The loss is insidious.  Wild forests are being displaced, in the same way that common chickweed and Japanese stilt grass and garlic mustard are displacing bloodroot and trout lily and Dutchman’s breeches and lily of the valley and Solomon’s seal.  In the same way that Tree of Heaven and White Mulberry and Siberian Elm and Mimosa and Paulownia and Autumn Olive and Multiflora Rose are displacing a variety of native trees and shrubs.  

Tree of Heaven at dawn


Yet none of these invasive plants is evil in itself.  The individual plants often have useful and attractive qualities.  They may offer food for wildlife, stabilize soils, host silkworms, fix nitrogen, serve as “living fences,” provide shelter belts, reclaim strip mined sites, ornament our yards and gardens. In fact, their obvious virtues were the reasons why many of them were deliberately introduced into the landscape. We succumbed to the temptation of usefulness.

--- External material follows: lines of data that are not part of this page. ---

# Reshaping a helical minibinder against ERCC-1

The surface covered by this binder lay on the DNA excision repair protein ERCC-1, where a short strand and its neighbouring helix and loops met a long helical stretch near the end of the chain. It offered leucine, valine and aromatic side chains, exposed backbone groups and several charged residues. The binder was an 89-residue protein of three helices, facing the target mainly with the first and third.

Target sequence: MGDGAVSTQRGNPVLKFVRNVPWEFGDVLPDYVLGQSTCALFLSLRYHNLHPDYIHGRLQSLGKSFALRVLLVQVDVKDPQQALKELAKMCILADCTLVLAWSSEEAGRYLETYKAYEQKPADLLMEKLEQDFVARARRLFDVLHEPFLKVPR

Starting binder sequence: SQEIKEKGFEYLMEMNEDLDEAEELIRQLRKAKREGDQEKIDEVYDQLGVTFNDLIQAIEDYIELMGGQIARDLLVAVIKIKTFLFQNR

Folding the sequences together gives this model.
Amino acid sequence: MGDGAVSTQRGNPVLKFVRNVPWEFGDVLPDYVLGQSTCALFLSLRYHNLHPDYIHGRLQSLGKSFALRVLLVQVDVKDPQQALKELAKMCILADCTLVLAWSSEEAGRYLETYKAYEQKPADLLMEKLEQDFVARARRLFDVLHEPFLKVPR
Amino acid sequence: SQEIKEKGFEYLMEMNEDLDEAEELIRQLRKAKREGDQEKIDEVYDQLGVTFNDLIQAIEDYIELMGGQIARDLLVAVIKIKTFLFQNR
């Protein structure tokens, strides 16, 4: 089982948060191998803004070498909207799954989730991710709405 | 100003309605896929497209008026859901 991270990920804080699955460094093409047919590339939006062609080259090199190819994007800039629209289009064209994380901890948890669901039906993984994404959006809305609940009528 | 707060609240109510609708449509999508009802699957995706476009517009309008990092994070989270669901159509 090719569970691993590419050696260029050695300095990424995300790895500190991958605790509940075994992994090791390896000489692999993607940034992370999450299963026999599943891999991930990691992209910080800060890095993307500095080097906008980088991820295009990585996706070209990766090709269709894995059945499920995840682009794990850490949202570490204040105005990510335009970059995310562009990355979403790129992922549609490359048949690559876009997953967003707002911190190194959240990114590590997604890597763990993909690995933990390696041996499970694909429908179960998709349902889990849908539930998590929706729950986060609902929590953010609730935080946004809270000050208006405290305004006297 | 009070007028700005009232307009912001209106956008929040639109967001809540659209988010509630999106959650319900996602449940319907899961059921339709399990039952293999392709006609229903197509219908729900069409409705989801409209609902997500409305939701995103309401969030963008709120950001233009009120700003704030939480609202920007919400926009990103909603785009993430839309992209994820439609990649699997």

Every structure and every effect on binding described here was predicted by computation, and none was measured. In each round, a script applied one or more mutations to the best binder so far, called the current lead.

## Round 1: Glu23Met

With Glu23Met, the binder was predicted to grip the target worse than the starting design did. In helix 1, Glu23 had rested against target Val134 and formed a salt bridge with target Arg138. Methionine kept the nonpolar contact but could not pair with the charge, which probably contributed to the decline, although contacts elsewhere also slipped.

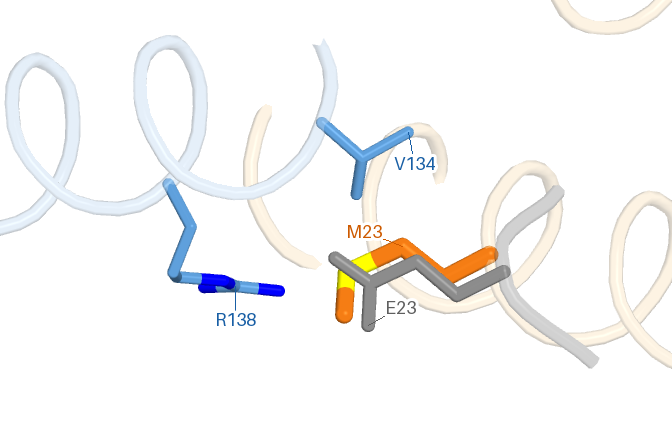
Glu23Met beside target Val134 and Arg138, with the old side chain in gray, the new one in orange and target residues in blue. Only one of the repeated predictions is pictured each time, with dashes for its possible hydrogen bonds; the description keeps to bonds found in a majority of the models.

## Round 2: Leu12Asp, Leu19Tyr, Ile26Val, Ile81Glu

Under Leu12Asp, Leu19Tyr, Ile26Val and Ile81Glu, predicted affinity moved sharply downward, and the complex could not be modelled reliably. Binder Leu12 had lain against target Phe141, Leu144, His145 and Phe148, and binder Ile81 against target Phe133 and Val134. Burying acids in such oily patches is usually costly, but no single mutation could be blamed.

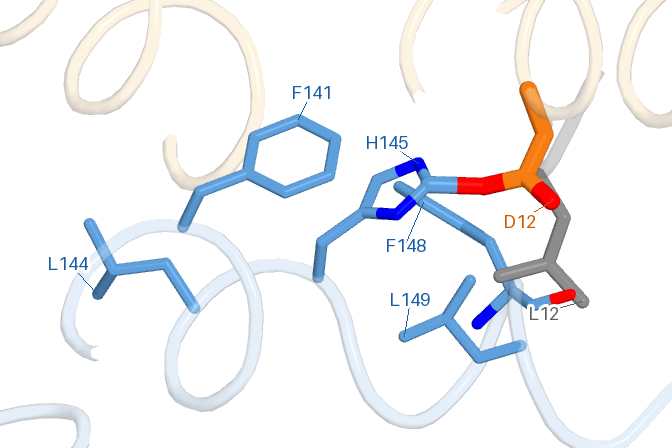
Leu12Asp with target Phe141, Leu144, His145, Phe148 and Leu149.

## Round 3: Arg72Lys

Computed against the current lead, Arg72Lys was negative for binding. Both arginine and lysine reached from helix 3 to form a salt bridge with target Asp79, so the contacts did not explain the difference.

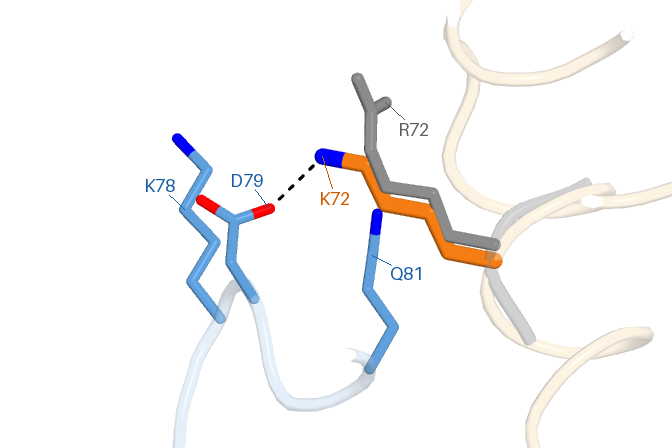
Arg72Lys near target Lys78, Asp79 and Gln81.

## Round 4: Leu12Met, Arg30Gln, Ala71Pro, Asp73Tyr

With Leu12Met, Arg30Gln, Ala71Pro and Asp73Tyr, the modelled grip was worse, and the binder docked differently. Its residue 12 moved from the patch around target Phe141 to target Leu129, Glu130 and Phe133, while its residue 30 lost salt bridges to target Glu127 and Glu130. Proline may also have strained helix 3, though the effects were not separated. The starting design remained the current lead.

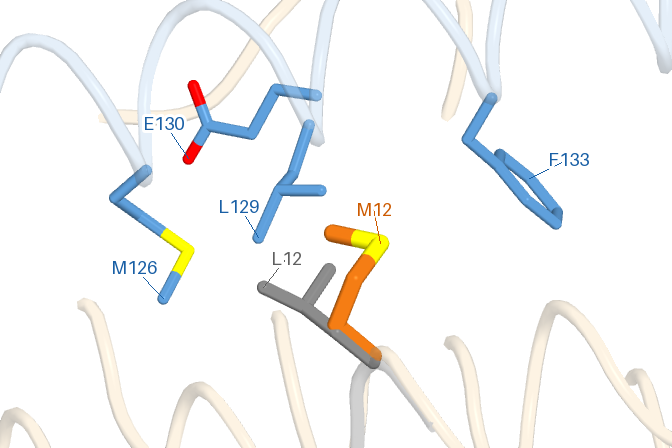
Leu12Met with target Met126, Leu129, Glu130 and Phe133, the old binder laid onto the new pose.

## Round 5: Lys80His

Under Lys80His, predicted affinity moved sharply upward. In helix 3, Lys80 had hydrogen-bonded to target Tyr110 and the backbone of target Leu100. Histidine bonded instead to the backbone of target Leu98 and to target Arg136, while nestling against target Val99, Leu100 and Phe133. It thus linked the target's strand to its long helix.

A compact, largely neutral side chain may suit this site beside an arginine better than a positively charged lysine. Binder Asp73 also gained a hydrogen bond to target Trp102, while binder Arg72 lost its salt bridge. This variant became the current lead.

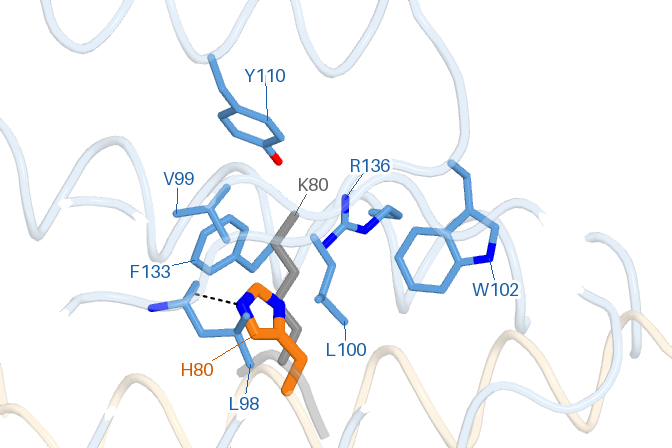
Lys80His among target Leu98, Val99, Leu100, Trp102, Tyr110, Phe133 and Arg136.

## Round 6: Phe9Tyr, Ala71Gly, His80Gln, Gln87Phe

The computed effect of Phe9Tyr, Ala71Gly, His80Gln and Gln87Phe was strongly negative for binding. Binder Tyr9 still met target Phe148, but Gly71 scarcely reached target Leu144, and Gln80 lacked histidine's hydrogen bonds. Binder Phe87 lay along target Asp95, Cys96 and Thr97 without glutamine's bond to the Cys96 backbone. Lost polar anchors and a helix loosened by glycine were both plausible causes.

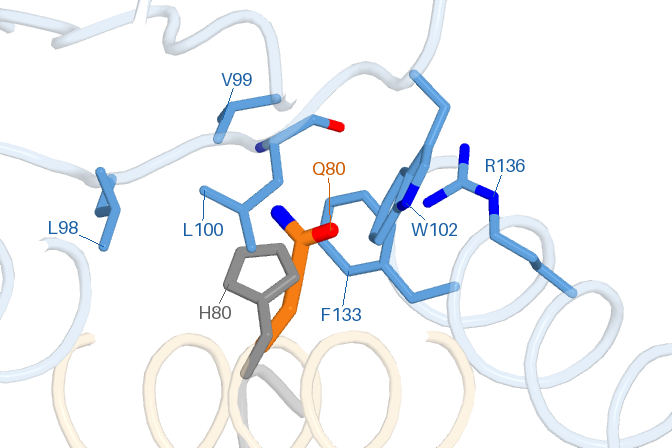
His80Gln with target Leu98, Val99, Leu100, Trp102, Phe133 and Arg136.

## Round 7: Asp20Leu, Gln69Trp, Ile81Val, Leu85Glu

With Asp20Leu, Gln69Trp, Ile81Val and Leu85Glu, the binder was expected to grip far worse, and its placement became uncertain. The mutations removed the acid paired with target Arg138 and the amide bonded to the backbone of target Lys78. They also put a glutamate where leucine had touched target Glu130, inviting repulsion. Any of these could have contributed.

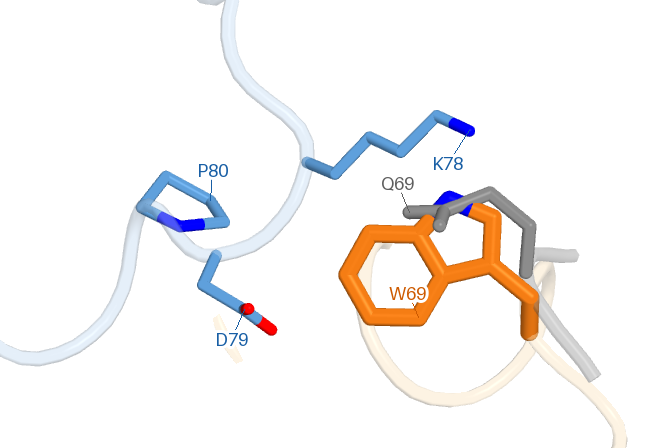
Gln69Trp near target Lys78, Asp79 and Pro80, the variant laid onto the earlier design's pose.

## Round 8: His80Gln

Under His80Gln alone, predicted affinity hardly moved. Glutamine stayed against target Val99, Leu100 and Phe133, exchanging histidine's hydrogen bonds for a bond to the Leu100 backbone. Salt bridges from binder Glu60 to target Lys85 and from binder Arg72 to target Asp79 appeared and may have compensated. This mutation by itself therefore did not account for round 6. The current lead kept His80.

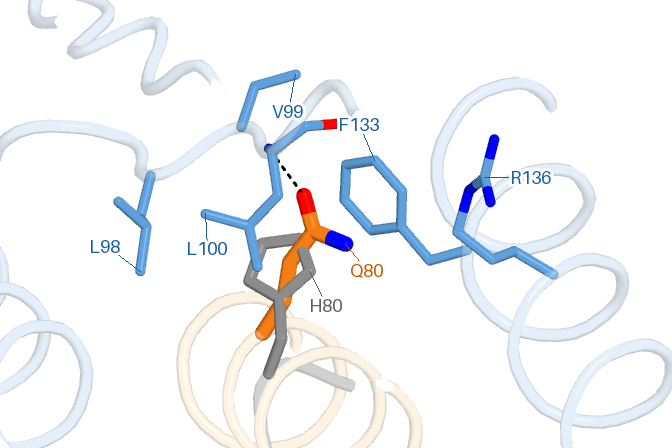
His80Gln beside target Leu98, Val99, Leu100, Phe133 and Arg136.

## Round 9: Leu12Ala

These “useful” plants take up a space here, a space there, form small colonies here, larger colonies there, and those spaces add up.   Eventually they have substituted themselves for an enormous number and variety of native plants, sometimes crowding them out of an area altogether.  

The same kind of “useful displacement,” with the same devastating cumulative effect, occurs when wild woodlands are converted to farms, to ranches, to housing developments, to plantations and other managed woodlands.  We are destroying wild woodlands, and we can count ourselves lucky if they are replaced with managed woodlands rather than farms or developments.  

 I talked above about what it meant, as a family and as a culture, to lose the sense of a “homeplace” and its wholeness.  Substitute the word “homeplace” each time you encounter the word “habitat,” and you can get a better understanding of what is lost when the habitat of thousands of species is dismantled, written over, or erased.  

Someone with little experience in the woods might ask, “If one kind of woodland is replaced by another, what’s the difference?”   I can think of at least two compelling answers for that question.  

The first kind of difference is in function.  Trees on plantations or other managed woodlands may look like forests.  They are large stretches of land filled with trees, they are home to birds and insects, they have a canopy that closes overhead and filters the light that falls on us as we walk through them.  But the resemblance is misleading.  It may look like a duck, and quack like a duck, but it doesn’t act like a duck.  

These woodlands don’t have the ecological richness of forests, and they perform fewer of their vital ecological services.  We’ll explore this more thoroughly in the next chapter, “Why Forests Matter,” but to put it succinctly, these managed woodlands too often are completely devoid of the late succession stages of forest development, and lack variety in structure.  Those are critical deficiencies, and they result in reduced carbon sequestration, a serious loss of habitat diversity, a  corresponding drop in biodiversity, loss of pollinators and top predators, and changes to water flow.  

 I’d like to suggest an analogy for you to play with:  consider what a large human community would be like if it consisted exclusively of boys and girls of high school age.  An even-aged group.  Fast-growing.  They would do many of the same things a real human community does--eats, plays, sleeps, works, fights, learns....  But what is lost?

The second difference is that by replacement we have violated sacred ground.  I believe that each wild site is a spiritual homeplace, to be entered with wonder and remembered with awe.  It has its own presence, its own voice, and is capable of speaking to our depths, if we are awake.  Managed woodlands are secondhand realities, bereft of the freshness, the vibrancy, the intact living fabric of the real thing.  With each loss of the wild, the world becomes a tamer, less interesting, less adventuresome, less diverse, less exquisite, less awe-inspiring place.  We have moved from chant and dance to statistics, from myth to history.  It’s a sign of the times that so many can’t tell the difference.  Eden doesn’t disappear with a single decision; choice after choice, it fades away.